When I took the LSAT, we had to evaluate logical arguments, some faulty and some sound. Not once during the test did I ever know the speaker's ethnicity, and I'm not sure what difference it would have made even if I had known. Would one ethnicity make the argument more sound while another would make it less sound? Nobody would argue that it would, yet why then do we so readily shed this intellectual rigor when the arguments aren't written in black and white but instead fill the air.

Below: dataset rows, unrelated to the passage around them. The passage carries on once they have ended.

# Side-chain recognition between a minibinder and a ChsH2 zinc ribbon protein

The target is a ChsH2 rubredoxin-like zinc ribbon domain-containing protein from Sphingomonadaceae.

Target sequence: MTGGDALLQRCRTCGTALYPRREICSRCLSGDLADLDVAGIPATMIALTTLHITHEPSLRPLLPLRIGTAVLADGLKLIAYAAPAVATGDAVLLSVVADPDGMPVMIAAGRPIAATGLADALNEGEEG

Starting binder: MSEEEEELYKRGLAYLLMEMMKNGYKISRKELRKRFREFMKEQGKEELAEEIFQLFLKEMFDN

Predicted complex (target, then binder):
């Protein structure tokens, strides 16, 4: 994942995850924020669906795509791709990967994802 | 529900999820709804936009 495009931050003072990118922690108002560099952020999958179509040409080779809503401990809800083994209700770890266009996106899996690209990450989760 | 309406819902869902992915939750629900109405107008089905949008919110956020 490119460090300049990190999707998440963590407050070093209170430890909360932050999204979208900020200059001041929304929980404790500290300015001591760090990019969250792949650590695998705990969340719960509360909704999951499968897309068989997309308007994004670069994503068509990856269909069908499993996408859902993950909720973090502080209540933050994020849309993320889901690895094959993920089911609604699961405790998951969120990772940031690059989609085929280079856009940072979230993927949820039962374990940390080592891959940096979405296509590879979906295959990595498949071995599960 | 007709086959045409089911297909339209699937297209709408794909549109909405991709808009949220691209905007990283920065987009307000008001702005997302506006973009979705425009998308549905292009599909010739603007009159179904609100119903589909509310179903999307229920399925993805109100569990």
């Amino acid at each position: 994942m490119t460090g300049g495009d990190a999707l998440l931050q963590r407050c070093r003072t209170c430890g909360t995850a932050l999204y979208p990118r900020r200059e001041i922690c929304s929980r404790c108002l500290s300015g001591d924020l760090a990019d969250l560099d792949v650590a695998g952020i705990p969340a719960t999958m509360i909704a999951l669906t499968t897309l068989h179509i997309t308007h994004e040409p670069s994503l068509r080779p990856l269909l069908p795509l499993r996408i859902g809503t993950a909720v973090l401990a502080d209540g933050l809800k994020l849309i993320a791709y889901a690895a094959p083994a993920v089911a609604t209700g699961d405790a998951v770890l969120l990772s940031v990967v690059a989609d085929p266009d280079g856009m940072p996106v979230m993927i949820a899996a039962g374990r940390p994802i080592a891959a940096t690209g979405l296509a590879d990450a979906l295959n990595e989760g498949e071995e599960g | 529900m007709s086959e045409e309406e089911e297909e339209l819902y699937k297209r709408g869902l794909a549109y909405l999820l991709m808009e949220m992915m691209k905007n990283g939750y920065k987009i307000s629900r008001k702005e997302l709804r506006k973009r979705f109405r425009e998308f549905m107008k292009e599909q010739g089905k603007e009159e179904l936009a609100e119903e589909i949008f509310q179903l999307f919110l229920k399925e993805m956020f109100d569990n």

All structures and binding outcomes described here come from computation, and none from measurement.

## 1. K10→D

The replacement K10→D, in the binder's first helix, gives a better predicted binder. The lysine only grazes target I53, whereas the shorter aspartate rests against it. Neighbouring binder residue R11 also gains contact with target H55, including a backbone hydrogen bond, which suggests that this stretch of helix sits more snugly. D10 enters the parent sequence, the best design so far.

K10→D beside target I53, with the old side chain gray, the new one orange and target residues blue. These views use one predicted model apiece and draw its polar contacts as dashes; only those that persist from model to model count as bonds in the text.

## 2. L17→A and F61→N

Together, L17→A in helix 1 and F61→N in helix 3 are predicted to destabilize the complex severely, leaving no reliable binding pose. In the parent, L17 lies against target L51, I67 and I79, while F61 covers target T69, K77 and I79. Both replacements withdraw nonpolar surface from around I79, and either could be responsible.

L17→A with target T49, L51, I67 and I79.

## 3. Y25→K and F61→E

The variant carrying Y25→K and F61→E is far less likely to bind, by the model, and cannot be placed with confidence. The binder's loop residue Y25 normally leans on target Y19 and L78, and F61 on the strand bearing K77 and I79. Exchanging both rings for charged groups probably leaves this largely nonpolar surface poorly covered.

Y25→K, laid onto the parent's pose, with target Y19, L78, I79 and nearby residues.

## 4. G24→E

I have spent three and a half years at Duke, and I have heard and listened to many people. Time and time again, I have spoken to people who strictly agree with the orthodox Duke ideology. Time and time again, I encounter the same idea presented in different ways. Yet, it is often the first time they had ever heard my ideas presented in any form. If there is anything that would lend weight to calls for stopping censorship, for promoting dialogue and for continuously being open to new ideas, it is this. It is eighth semester seniors looking at past, and future, college discussion with new eyes. Your ideas, my ideas and anyone's ideas are not science—even if they were, science changes all the time!

So here we are, preparing for rush, K-ville, touchy Chronicle content, lectures, protests, debates, marches, controversies and conversations. I am waiting to see what the new semester will bring while anticipating more of the same. We are surrounded by some of the most ambitious students in the country and the world but paralyzed of free discussion for fear of being personally attacked for committing thought-crime.

Welcome back Duke. *cue Twilight Zone music*

Tyler Fredricks is a Trinity senior. His column runs on alternate Wednesdays.